TASK ITEM ::
Two lines in the listing below mark the span: one contains "All structures and" and one contains "Q: What does S52W". Reproduce both of them and everything between, exactly.

───── DATA

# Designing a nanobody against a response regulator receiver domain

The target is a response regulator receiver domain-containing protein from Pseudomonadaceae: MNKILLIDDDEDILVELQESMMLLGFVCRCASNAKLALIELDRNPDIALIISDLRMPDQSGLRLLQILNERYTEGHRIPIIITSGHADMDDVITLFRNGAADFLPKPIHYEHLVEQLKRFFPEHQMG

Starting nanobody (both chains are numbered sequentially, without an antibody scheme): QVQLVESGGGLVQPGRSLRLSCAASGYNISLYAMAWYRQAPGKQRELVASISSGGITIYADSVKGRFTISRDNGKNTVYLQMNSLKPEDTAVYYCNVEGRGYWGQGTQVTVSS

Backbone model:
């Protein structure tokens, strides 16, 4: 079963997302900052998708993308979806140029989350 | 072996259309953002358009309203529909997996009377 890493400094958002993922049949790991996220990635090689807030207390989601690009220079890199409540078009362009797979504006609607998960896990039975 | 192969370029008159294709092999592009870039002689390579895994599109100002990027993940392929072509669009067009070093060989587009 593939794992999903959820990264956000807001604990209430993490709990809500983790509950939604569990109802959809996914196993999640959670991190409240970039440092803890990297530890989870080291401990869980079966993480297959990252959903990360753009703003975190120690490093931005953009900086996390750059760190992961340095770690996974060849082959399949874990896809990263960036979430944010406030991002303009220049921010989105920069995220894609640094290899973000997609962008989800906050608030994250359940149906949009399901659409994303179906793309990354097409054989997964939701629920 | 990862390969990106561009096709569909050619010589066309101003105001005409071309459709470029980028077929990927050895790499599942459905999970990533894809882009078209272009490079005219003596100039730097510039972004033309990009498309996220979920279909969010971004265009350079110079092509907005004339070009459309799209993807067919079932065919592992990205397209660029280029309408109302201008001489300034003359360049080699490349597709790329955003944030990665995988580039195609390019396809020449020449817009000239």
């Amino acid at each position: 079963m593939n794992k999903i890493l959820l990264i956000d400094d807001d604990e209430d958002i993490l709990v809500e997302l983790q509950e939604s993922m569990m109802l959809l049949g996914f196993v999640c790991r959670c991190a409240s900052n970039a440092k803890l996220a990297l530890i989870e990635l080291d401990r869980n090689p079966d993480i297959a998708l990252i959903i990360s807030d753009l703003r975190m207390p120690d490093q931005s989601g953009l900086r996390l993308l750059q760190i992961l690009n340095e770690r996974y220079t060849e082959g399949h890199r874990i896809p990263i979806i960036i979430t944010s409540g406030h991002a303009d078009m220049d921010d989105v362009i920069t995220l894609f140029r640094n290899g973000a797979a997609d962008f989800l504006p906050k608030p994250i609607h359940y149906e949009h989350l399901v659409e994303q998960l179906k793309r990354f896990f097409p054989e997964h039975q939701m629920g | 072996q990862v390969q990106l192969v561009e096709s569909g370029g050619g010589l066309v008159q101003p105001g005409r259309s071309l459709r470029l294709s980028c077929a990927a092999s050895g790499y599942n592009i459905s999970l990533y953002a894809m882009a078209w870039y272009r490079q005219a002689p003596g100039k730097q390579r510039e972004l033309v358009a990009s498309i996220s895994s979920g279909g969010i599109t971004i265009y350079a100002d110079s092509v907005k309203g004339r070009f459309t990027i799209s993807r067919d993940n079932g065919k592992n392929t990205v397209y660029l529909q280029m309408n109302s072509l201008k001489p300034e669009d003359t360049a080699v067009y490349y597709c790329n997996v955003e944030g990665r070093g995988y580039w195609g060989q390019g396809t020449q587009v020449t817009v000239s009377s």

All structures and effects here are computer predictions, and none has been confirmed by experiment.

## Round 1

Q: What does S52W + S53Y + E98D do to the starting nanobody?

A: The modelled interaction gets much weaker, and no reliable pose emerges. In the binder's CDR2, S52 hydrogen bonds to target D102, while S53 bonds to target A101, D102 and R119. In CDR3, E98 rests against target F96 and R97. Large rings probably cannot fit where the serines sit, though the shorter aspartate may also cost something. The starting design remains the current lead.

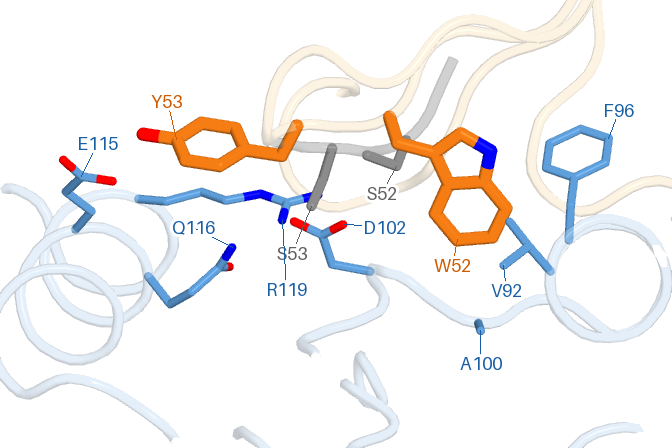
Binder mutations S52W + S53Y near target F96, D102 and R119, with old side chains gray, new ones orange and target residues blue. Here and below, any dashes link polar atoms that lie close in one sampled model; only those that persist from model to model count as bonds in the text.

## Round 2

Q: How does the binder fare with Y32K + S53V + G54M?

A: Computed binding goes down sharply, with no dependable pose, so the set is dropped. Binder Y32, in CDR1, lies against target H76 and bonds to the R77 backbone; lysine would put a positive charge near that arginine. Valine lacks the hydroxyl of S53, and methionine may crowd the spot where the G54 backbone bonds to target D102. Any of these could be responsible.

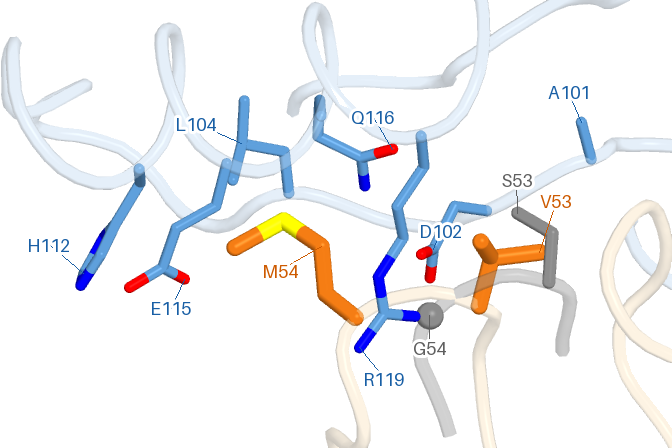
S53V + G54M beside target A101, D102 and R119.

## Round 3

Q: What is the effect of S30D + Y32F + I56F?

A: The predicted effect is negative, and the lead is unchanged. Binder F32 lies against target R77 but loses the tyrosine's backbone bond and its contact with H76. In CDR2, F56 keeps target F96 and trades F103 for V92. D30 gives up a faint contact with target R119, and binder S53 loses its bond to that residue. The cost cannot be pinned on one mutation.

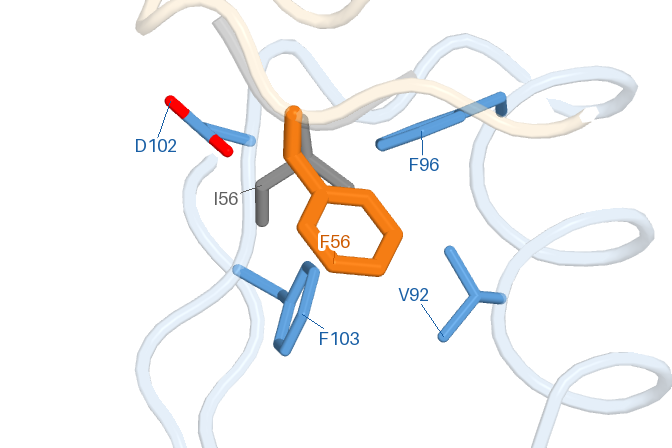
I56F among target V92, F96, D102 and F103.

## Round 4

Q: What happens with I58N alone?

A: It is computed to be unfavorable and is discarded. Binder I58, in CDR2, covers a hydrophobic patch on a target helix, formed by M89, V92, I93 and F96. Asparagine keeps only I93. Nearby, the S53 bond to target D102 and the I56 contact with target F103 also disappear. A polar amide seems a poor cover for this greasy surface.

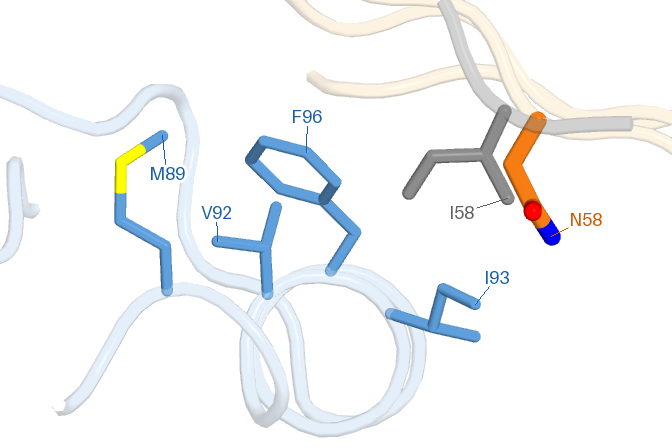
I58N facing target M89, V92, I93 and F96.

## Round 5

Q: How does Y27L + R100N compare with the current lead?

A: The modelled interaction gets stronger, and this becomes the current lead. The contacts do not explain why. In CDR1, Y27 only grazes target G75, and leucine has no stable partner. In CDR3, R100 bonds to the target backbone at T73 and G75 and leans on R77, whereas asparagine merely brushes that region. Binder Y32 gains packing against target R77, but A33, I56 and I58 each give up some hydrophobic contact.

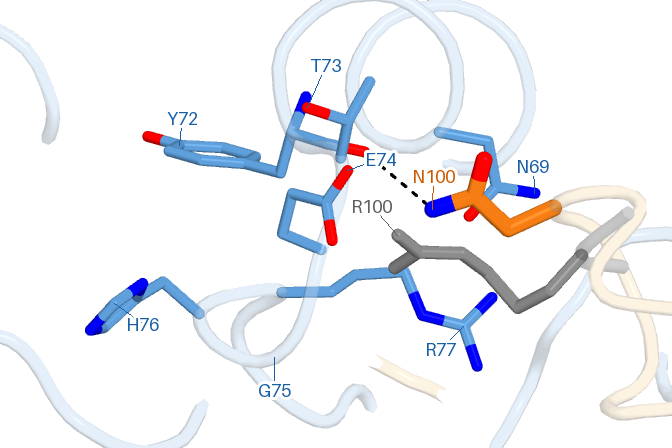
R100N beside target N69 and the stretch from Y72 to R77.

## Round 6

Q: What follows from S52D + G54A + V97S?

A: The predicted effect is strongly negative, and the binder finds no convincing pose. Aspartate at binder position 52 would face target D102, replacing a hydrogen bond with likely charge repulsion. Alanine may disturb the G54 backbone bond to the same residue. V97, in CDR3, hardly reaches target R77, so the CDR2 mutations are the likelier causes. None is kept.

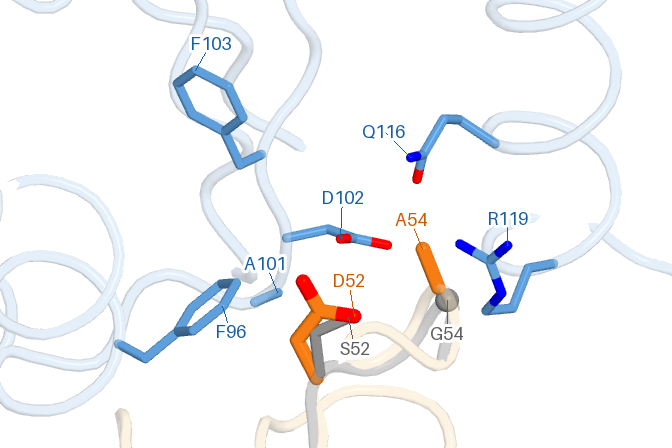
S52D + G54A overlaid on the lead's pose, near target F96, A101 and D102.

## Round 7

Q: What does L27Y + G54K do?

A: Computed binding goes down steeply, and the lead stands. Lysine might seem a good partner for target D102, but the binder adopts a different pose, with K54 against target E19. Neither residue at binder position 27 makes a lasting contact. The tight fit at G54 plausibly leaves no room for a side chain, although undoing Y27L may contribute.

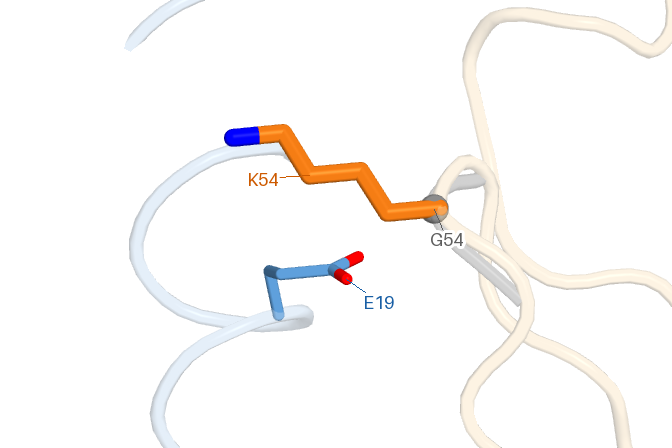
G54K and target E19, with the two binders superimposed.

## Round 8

──────────

PROBLEM SOLUTION ::
All structures and effects here are computer predictions, and none has been confirmed by experiment.

## Round 1

Q: What does S52W + S53Y + E98D do to the starting nanobody?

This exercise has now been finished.